[Stored entries]
■ ■ ■

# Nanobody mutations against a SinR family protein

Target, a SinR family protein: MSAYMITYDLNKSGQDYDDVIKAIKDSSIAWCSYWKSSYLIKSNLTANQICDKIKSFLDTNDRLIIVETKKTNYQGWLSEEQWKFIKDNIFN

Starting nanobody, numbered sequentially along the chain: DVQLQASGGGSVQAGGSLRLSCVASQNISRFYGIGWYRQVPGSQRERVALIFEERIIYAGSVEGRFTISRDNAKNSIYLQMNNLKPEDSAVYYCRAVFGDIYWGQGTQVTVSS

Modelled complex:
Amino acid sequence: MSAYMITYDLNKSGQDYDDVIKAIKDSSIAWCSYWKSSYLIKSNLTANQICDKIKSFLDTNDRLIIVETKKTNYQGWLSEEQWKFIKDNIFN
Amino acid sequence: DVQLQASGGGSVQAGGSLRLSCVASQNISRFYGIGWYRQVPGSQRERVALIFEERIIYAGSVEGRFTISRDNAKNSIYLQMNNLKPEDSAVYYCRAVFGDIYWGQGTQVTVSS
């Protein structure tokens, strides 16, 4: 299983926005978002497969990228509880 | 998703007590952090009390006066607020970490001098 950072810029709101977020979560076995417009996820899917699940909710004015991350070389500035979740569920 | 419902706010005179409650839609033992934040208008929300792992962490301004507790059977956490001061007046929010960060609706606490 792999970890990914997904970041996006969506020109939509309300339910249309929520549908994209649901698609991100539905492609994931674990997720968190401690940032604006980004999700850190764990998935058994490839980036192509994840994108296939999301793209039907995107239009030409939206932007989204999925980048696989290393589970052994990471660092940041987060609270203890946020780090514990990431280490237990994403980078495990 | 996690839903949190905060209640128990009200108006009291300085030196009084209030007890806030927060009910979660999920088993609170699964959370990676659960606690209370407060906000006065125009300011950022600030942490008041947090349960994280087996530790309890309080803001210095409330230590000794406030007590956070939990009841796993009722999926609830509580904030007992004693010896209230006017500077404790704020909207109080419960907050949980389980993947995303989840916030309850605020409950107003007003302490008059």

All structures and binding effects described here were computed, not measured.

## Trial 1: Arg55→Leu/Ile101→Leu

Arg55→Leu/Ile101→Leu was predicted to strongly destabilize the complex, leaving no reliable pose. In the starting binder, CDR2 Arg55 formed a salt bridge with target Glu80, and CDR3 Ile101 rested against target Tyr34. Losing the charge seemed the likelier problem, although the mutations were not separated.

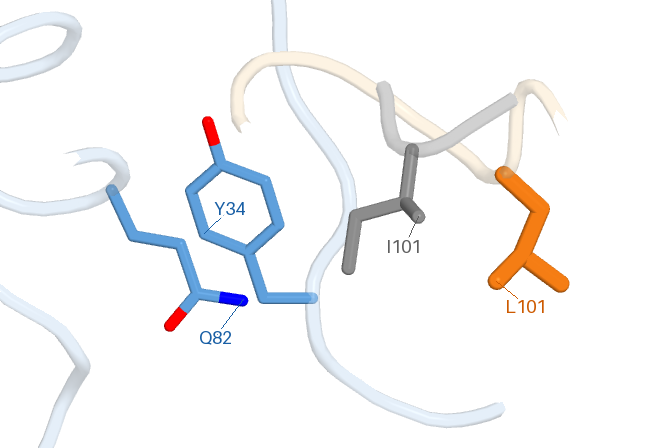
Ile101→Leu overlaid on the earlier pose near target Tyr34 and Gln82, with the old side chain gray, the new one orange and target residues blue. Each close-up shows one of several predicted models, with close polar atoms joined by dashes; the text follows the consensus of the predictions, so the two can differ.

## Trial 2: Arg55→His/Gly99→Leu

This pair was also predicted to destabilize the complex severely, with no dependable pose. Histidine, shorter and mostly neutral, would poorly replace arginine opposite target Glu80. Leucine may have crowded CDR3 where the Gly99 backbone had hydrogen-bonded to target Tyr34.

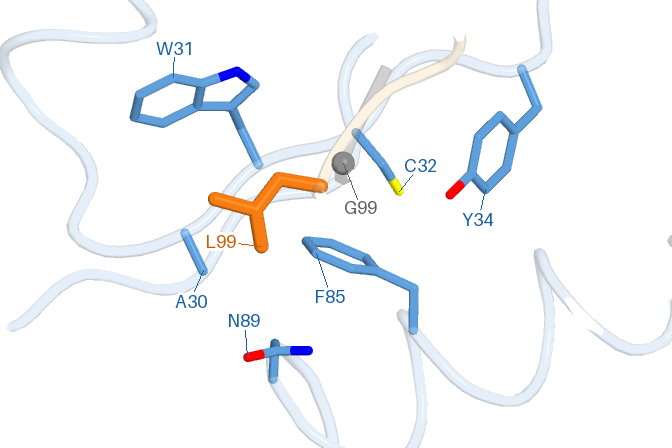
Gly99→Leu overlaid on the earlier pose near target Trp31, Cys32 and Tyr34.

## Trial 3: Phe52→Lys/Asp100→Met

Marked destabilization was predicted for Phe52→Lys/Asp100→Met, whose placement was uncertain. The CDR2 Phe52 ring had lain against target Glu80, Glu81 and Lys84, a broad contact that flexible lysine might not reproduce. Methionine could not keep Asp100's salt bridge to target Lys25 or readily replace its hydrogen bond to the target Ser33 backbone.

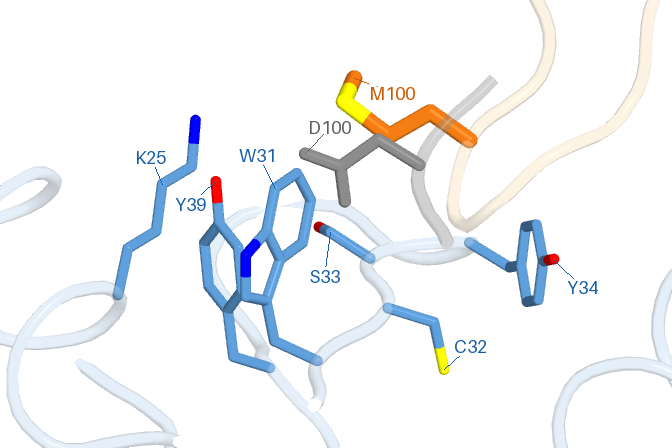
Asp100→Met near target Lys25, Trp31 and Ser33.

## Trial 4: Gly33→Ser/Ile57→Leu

■ ■ ■

AIM OF THE TASK => Set down, exactly as they appear, the lines above from the first one to the line that holds "Target, a SinR", both included, please, and no others.

EXERCISE OUTPUT =>
# Nanobody mutations against a SinR family protein

Target, a SinR family protein: MSAYMITYDLNKSGQDYDDVIKAIKDSSIAWCSYWKSSYLIKSNLTANQICDKIKSFLDTNDRLIIVETKKTNYQGWLSEEQWKFIKDNIFN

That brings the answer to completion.